▸ Supplied material
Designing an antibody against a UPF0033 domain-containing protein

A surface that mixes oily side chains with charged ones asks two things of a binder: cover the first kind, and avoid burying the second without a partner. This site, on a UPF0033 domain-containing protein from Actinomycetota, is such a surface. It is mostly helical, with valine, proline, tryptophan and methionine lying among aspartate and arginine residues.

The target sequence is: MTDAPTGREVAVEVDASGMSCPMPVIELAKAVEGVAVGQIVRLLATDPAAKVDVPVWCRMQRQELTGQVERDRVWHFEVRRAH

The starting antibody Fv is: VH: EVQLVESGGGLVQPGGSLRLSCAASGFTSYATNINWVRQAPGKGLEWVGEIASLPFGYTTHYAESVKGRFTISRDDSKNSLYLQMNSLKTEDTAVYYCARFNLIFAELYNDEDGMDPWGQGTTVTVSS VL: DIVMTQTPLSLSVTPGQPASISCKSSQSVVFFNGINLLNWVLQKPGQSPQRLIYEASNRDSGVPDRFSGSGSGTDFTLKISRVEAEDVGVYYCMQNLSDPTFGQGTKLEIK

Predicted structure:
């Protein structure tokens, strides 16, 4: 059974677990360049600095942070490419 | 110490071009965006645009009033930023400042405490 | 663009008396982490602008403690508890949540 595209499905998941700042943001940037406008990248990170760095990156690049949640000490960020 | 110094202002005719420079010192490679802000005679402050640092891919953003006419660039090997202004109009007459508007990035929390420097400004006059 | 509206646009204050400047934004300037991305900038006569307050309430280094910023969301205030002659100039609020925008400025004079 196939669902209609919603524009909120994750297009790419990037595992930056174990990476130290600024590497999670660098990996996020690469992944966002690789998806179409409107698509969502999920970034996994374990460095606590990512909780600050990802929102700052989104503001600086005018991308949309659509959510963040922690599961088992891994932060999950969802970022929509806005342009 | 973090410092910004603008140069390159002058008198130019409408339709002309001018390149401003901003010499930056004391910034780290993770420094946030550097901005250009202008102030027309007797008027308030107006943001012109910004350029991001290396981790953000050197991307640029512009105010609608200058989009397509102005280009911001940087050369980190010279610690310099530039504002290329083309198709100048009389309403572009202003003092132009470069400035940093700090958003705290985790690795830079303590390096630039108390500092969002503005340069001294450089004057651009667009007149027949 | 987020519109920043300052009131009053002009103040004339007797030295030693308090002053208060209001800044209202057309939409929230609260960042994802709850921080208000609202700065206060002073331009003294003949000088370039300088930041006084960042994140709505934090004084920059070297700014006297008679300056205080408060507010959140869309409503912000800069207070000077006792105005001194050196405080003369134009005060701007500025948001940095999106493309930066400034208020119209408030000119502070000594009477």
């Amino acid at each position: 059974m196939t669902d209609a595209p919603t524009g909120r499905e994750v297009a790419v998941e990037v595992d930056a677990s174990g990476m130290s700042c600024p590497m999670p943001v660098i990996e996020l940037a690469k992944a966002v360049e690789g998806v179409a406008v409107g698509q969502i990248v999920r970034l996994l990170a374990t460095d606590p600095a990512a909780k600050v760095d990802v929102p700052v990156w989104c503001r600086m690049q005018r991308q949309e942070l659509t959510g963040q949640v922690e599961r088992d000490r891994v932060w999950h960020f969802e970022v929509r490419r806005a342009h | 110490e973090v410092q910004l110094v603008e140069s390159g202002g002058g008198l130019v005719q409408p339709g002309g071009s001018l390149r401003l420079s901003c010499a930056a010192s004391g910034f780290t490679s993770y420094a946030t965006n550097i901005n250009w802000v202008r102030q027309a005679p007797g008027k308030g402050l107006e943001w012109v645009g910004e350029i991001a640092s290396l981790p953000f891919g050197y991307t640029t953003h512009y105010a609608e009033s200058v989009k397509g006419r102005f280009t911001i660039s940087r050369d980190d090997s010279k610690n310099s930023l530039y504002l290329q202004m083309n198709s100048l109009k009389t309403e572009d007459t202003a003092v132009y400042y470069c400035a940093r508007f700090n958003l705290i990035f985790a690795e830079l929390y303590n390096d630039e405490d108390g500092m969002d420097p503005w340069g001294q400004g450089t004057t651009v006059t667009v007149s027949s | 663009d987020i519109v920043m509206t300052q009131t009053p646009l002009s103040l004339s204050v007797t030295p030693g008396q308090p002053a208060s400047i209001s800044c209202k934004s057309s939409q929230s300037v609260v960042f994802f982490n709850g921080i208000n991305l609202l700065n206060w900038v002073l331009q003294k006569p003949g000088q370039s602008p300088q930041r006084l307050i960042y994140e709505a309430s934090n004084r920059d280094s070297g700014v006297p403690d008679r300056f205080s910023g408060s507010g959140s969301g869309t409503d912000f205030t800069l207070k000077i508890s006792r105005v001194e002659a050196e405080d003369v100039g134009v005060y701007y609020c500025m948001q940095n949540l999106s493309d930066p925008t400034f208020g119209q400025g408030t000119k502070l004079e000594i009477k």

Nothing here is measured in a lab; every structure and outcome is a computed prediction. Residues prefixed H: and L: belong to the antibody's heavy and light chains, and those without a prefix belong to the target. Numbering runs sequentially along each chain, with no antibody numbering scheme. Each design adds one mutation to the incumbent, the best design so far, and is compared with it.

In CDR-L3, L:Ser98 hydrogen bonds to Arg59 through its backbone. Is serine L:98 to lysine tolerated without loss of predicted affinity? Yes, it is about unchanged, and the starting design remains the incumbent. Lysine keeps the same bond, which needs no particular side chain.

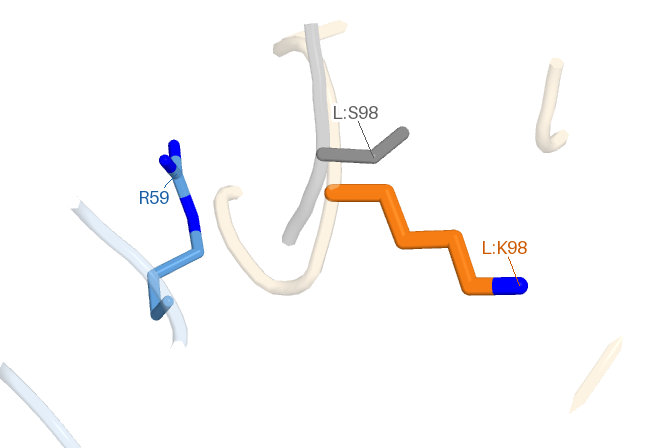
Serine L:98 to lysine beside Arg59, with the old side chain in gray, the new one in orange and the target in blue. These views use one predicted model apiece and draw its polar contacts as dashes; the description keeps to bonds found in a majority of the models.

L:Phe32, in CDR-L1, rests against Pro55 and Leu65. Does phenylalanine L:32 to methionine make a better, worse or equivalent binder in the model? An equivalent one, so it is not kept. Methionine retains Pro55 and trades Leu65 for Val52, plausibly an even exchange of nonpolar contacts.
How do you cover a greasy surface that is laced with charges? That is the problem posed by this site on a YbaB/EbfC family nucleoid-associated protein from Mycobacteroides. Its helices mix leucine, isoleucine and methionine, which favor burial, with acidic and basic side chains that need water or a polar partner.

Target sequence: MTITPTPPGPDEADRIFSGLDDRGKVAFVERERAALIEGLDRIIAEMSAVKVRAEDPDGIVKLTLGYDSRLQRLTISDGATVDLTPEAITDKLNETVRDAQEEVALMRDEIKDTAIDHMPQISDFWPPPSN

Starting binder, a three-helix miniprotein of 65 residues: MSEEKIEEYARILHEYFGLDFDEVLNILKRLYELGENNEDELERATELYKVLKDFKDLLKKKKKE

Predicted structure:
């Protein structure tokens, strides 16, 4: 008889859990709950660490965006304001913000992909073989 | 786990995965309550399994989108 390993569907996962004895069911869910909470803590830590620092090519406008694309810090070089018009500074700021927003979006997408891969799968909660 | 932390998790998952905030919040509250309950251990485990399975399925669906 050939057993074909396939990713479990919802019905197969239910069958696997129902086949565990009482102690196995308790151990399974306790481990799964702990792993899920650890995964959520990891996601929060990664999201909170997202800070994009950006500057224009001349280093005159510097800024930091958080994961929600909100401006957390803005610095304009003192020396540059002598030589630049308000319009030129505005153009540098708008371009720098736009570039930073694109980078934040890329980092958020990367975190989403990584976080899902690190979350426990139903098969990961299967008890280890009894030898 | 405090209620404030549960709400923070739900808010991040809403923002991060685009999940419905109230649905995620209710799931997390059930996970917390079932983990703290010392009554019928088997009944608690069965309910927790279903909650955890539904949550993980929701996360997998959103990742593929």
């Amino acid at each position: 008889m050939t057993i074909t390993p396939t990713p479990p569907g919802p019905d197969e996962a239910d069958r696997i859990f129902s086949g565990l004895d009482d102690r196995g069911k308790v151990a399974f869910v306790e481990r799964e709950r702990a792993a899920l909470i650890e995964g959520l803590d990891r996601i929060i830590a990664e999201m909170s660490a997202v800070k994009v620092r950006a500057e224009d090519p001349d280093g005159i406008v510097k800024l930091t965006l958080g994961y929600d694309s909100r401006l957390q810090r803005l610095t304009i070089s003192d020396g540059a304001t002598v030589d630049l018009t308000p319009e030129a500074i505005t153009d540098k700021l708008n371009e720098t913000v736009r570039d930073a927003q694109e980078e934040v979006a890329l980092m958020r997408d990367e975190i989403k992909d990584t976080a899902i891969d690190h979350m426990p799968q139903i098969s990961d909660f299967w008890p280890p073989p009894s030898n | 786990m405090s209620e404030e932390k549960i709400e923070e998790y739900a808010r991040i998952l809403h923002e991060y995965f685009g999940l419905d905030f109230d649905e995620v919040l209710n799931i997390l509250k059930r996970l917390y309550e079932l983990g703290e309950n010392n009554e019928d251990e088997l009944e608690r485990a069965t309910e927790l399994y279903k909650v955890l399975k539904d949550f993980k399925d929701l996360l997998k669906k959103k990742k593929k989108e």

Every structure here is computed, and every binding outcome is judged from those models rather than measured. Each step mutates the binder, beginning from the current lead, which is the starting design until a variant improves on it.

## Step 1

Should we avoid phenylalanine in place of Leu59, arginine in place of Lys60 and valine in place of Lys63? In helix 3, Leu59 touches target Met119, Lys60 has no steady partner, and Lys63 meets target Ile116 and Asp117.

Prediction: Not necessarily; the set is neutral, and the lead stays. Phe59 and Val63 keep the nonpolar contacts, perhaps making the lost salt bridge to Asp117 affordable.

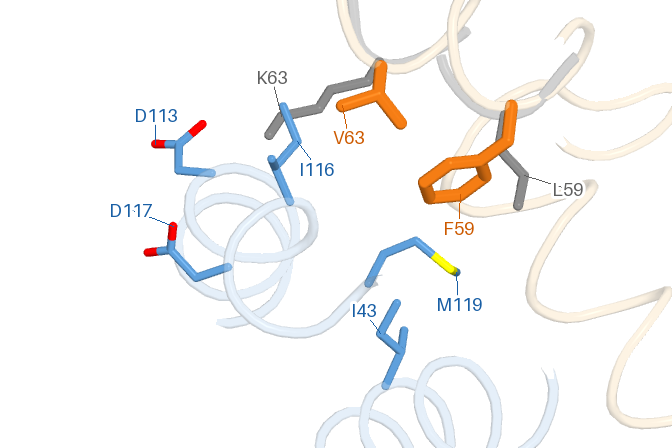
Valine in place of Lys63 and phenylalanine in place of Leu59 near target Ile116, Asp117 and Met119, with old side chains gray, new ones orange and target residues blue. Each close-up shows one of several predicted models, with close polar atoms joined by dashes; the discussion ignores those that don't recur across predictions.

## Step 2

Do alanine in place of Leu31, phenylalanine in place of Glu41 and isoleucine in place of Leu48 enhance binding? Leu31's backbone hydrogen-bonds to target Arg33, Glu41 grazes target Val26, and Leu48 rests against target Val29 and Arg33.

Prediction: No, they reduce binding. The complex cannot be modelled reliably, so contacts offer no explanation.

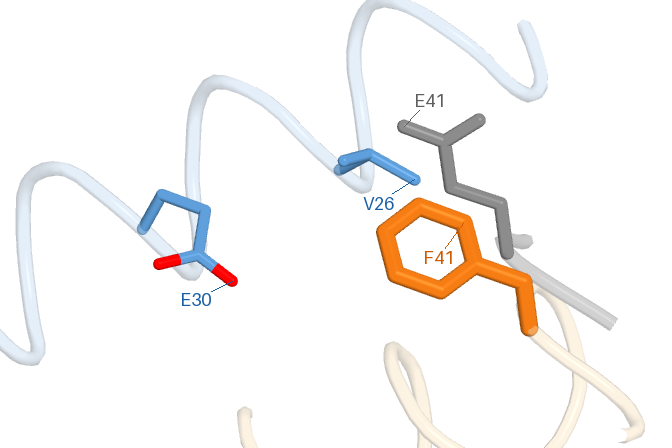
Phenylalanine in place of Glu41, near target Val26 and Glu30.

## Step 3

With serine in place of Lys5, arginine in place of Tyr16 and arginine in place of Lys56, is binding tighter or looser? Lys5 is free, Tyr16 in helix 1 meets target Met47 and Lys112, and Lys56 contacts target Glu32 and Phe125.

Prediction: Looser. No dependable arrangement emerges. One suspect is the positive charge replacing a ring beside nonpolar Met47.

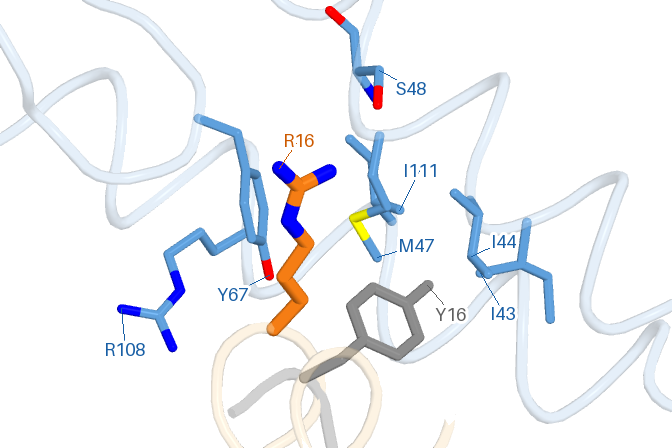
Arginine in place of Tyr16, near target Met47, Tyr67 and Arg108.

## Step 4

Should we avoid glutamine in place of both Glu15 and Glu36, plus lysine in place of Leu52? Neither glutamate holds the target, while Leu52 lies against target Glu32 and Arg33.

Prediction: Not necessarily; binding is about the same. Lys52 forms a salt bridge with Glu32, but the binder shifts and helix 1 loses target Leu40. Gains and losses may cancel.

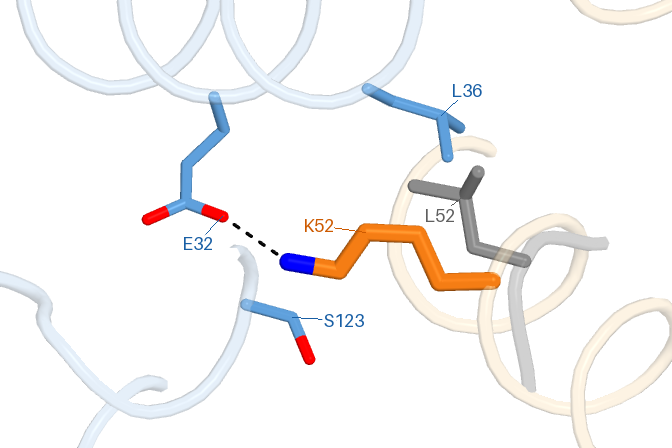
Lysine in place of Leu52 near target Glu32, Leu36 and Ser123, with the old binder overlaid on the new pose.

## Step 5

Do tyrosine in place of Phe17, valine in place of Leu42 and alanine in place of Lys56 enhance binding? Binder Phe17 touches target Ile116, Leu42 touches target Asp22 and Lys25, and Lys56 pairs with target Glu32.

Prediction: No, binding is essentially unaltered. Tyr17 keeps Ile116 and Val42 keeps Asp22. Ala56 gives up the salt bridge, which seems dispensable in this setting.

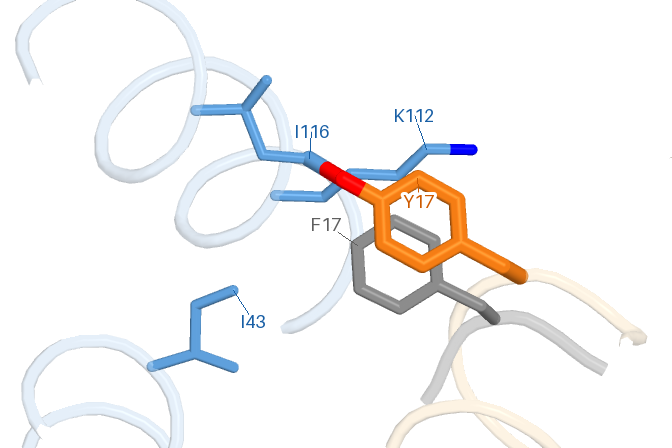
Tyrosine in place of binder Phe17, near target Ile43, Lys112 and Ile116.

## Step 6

▸ Exercise description
With all pictures omitted, return the lines from the line containing "Should we avoid glutamine" through the closing line of the listing above, exactly and inclusive.

▸ Answer box
Should we avoid glutamine in place of both Glu15 and Glu36, plus lysine in place of Leu52? Neither glutamate holds the target, while Leu52 lies against target Glu32 and Arg33.

Prediction: Not necessarily; binding is about the same. Lys52 forms a salt bridge with Glu32, but the binder shifts and helix 1 loses target Leu40. Gains and losses may cancel.

Lysine in place of Leu52 near target Glu32, Leu36 and Ser123, with the old binder overlaid on the new pose.

## Step 5

Do tyrosine in place of Phe17, valine in place of Leu42 and alanine in place of Lys56 enhance binding? Binder Phe17 touches target Ile116, Leu42 touches target Asp22 and Lys25, and Lys56 pairs with target Glu32.

Prediction: No, binding is essentially unaltered. Tyr17 keeps Ile116 and Val42 keeps Asp22. Ala56 gives up the salt bridge, which seems dispensable in this setting.

Tyrosine in place of binder Phe17, near target Ile43, Lys112 and Ile116.

## Step 6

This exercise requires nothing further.